Skip pictures in the listing below; copy exactly the lines from the one with "Engineer: Next, V15A" through the one with "Engineer: Now two", inclusive.

==*==

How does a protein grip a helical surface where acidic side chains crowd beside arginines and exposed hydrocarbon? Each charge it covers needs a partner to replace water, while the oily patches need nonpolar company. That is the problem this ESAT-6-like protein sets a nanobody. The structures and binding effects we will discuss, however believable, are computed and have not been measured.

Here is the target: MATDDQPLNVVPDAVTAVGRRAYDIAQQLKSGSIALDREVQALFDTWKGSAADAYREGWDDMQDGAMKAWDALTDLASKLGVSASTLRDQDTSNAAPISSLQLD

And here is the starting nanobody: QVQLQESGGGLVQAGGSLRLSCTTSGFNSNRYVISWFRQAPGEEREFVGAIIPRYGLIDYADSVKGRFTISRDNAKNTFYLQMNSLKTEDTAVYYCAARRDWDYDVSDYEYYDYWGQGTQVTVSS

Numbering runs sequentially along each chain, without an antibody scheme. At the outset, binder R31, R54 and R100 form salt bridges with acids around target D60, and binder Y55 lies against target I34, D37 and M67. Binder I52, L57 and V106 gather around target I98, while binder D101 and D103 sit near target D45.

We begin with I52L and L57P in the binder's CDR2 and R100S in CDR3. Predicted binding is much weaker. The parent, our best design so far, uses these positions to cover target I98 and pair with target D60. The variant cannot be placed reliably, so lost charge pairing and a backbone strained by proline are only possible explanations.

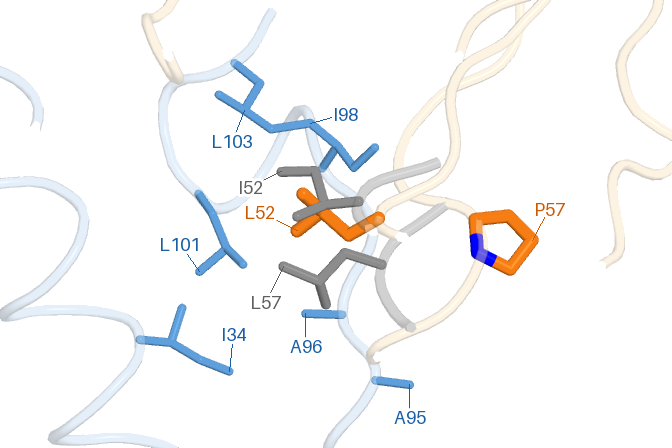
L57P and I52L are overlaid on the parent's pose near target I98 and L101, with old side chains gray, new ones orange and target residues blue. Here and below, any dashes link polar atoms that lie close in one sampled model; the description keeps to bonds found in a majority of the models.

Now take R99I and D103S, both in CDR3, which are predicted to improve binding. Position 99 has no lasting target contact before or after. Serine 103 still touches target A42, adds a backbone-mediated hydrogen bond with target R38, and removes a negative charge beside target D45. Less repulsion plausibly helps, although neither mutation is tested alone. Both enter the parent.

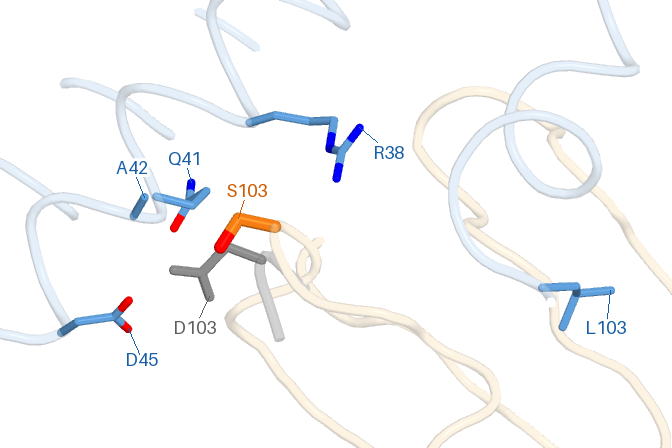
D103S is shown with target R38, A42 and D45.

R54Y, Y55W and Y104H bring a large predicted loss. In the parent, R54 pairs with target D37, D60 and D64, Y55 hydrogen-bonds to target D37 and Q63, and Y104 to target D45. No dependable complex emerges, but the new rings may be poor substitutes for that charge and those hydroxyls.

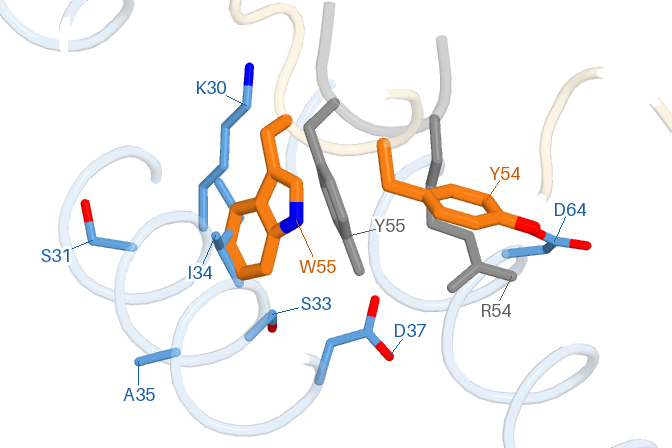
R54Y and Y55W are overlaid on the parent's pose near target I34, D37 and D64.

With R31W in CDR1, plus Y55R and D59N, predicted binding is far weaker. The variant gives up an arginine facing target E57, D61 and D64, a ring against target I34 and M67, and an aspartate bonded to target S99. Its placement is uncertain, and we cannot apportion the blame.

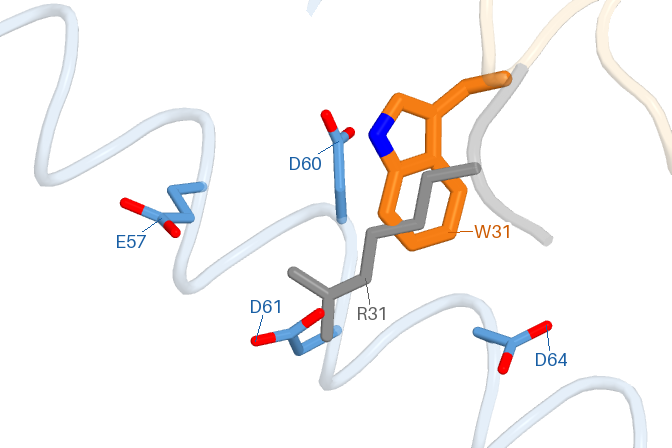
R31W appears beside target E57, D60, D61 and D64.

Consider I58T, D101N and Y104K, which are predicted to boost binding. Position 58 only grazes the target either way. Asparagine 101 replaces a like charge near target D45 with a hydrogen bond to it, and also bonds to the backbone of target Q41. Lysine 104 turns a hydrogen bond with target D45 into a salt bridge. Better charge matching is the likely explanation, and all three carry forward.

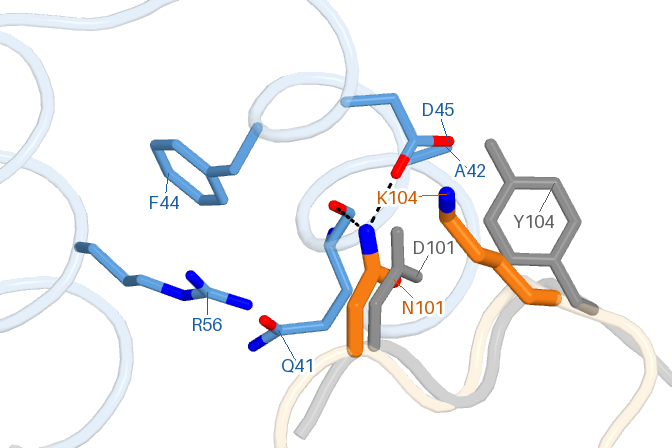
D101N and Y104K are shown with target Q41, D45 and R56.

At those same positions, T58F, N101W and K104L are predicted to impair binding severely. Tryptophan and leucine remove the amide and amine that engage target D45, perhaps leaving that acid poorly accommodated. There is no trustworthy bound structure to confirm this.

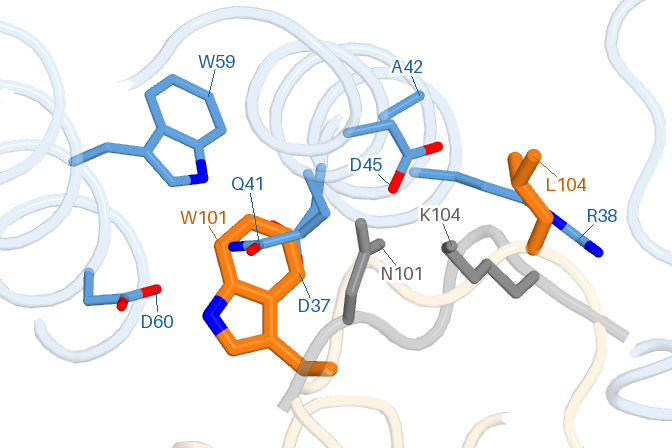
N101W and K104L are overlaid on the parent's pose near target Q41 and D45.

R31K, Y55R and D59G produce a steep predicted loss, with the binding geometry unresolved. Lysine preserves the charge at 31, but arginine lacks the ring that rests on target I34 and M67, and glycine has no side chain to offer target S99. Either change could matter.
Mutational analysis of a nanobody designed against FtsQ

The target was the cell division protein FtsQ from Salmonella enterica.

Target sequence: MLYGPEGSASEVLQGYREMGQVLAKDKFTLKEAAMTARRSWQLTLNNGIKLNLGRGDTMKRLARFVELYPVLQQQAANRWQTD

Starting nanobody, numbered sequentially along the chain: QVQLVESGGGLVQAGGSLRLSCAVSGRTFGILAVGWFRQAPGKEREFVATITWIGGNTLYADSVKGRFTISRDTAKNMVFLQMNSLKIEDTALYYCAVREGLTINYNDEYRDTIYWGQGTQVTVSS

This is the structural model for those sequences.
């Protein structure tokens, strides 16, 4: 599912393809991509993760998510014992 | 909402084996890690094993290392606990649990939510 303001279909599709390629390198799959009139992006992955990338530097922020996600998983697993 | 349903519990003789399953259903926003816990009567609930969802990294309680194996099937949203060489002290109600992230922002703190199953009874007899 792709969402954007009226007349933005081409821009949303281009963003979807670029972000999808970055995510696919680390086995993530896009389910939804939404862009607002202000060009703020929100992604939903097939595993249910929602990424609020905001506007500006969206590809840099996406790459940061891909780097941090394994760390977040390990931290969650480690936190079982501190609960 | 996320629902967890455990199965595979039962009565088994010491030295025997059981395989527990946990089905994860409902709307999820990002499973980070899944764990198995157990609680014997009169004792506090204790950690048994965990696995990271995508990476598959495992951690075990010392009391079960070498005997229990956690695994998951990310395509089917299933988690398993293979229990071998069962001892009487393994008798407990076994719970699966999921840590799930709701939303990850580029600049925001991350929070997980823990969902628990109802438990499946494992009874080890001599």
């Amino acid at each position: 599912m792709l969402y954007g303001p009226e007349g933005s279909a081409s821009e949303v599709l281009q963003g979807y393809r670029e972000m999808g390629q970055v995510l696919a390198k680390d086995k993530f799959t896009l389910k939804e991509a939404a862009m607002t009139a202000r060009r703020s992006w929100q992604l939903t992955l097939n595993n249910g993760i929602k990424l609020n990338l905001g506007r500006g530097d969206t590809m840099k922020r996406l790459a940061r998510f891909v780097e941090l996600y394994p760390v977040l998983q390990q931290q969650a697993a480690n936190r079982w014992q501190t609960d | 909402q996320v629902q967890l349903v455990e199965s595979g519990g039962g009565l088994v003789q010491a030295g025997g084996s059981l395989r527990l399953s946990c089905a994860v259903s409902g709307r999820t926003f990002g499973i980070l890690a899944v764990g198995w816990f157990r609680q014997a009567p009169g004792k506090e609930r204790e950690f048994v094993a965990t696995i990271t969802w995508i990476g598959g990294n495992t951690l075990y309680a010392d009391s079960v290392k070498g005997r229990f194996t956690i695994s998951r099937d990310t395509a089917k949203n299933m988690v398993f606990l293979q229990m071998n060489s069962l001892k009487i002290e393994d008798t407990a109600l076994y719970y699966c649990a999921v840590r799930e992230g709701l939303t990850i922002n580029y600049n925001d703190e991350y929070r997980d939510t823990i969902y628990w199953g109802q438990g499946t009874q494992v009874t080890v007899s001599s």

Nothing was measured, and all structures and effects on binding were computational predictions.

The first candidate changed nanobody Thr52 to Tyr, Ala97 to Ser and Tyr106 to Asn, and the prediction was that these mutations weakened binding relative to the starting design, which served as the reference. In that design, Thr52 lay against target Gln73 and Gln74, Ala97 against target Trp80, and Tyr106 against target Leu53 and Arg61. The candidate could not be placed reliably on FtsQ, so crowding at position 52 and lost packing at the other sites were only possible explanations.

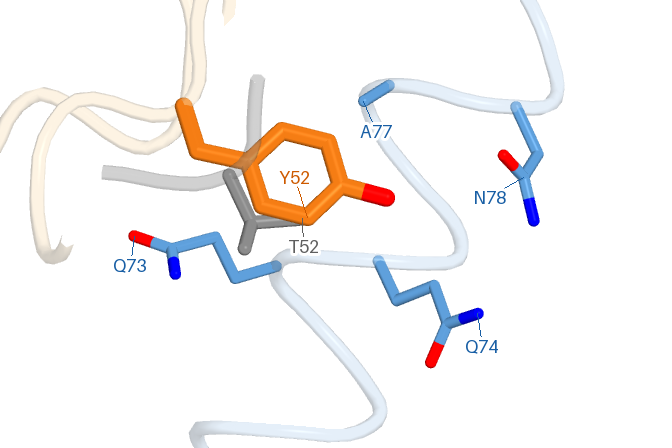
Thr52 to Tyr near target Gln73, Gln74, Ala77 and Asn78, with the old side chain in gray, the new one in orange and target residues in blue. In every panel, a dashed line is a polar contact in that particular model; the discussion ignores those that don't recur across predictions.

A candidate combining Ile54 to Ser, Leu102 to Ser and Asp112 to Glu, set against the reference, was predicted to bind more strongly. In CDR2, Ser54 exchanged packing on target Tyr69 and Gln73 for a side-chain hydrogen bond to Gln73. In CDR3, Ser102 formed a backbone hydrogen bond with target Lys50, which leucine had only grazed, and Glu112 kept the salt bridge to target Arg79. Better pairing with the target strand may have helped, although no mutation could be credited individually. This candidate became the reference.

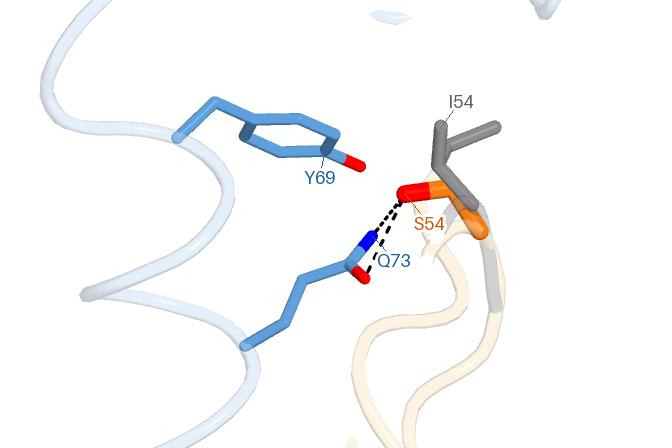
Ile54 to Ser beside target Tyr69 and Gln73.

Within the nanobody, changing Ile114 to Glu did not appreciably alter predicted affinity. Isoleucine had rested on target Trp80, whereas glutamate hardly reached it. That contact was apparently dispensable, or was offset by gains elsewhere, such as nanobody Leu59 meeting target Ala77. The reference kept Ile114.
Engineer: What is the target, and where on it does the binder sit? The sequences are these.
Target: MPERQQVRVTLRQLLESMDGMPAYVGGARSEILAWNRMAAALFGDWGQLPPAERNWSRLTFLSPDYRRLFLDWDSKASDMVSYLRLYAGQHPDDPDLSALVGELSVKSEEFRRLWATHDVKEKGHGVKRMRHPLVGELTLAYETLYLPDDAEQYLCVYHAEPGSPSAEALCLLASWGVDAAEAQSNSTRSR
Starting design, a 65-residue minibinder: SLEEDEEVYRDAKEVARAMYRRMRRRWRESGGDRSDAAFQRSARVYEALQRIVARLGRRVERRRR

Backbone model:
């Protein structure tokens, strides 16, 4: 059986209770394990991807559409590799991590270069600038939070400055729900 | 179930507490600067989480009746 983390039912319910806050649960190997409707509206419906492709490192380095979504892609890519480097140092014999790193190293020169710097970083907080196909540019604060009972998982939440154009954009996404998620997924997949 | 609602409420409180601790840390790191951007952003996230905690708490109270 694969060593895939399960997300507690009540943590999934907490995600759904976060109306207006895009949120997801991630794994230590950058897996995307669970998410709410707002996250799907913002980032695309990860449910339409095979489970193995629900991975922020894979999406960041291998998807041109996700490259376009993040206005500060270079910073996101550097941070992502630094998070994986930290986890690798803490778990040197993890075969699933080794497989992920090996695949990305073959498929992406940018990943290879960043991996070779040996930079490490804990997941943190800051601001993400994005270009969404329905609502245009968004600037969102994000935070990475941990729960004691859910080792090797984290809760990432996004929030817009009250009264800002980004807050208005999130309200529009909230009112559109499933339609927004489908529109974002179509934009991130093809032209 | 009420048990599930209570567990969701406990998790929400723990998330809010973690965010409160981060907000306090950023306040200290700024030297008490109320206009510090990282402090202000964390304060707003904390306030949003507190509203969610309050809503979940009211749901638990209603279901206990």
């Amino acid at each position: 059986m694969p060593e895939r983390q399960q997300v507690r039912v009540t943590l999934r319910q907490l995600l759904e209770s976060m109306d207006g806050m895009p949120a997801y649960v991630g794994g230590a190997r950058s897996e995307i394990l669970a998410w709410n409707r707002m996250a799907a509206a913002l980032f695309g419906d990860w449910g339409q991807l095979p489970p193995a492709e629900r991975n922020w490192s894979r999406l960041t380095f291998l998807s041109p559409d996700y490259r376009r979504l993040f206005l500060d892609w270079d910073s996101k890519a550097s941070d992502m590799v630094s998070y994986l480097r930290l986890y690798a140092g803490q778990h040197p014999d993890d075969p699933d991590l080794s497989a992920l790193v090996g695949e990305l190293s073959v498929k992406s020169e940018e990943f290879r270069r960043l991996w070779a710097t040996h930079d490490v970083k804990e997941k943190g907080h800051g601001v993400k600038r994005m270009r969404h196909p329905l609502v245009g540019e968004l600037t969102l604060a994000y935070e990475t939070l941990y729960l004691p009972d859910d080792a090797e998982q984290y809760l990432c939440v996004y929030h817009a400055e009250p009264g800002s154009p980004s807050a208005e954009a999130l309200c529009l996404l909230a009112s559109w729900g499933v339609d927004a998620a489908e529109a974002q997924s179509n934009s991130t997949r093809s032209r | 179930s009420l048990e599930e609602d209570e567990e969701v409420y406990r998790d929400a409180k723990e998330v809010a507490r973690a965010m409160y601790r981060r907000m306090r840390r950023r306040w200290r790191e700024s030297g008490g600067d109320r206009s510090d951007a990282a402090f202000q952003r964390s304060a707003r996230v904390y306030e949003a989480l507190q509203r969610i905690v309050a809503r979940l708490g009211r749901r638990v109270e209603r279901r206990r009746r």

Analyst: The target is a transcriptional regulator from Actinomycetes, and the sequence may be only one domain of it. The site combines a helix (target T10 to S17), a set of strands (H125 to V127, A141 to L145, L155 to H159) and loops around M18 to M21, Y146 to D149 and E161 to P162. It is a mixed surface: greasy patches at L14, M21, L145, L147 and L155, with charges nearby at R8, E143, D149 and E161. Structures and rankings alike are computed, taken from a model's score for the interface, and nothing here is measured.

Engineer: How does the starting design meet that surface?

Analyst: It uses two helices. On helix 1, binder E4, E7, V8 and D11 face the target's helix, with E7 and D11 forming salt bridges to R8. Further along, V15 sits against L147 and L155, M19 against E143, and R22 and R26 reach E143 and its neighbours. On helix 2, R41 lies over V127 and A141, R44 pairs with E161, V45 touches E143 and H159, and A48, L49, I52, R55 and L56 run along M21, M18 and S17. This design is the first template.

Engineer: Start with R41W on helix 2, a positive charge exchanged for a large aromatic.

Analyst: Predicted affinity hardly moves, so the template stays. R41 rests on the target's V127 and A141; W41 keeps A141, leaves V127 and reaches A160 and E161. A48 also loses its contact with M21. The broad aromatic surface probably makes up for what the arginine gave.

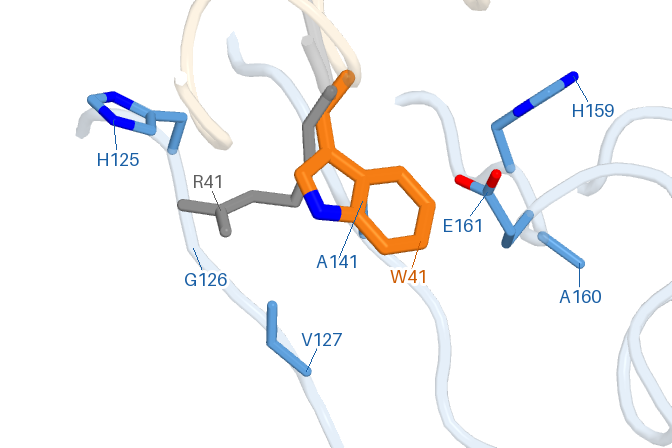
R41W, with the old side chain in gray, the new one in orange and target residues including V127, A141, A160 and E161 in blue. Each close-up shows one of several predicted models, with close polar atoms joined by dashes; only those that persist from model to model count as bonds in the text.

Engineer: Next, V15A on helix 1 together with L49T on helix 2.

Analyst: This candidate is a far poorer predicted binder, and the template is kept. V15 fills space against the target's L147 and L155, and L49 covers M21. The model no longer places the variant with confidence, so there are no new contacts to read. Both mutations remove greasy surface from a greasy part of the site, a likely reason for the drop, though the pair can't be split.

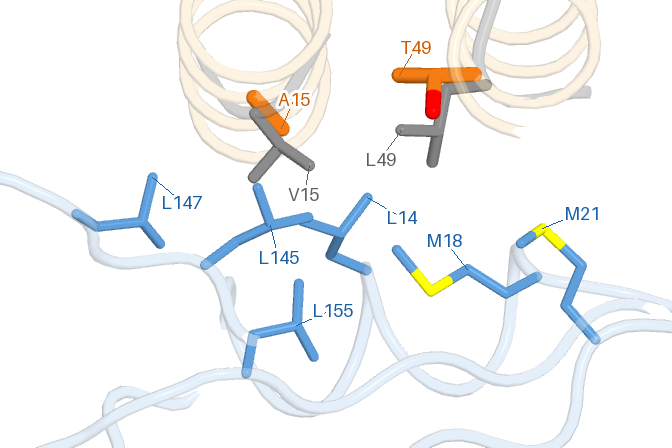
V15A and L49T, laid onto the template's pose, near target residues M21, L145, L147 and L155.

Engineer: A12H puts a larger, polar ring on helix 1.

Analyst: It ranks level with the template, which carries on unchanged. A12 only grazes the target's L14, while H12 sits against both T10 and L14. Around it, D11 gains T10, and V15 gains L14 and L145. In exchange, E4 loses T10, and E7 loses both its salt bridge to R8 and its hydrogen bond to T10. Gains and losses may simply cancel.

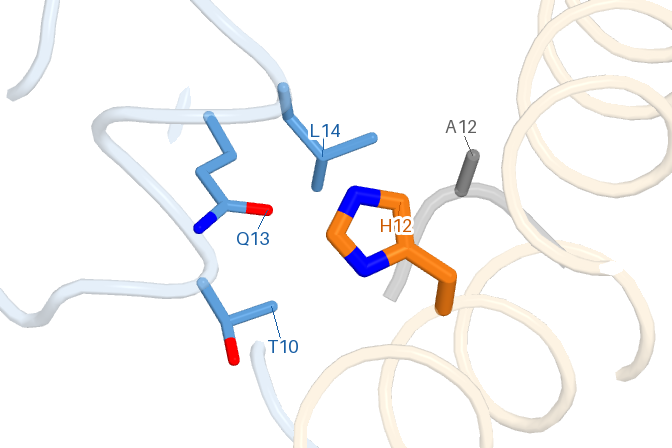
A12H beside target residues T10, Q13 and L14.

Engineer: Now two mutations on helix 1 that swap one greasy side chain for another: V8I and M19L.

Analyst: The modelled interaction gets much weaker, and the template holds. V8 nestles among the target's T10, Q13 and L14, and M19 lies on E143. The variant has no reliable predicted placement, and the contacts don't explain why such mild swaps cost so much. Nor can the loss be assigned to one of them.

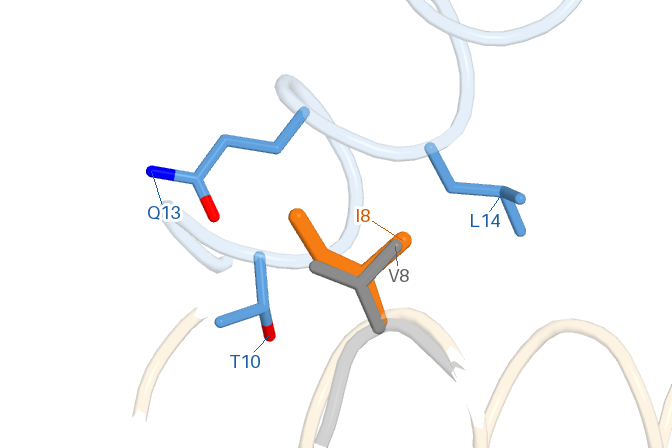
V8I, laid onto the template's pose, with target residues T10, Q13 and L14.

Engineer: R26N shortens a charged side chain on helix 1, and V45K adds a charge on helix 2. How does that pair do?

==*==

*YOUR SOLUTION*.
Engineer: Next, V15A on helix 1 together with L49T on helix 2.

Analyst: This candidate is a far poorer predicted binder, and the template is kept. V15 fills space against the target's L147 and L155, and L49 covers M21. The model no longer places the variant with confidence, so there are no new contacts to read. Both mutations remove greasy surface from a greasy part of the site, a likely reason for the drop, though the pair can't be split.

V15A and L49T, laid onto the template's pose, near target residues M21, L145, L147 and L155.

Engineer: A12H puts a larger, polar ring on helix 1.

Analyst: It ranks level with the template, which carries on unchanged. A12 only grazes the target's L14, while H12 sits against both T10 and L14. Around it, D11 gains T10, and V15 gains L14 and L145. In exchange, E4 loses T10, and E7 loses both its salt bridge to R8 and its hydrogen bond to T10. Gains and losses may simply cancel.

A12H beside target residues T10, Q13 and L14.

Engineer: Now two mutations on helix 1 that swap one greasy side chain for another: V8I and M19L.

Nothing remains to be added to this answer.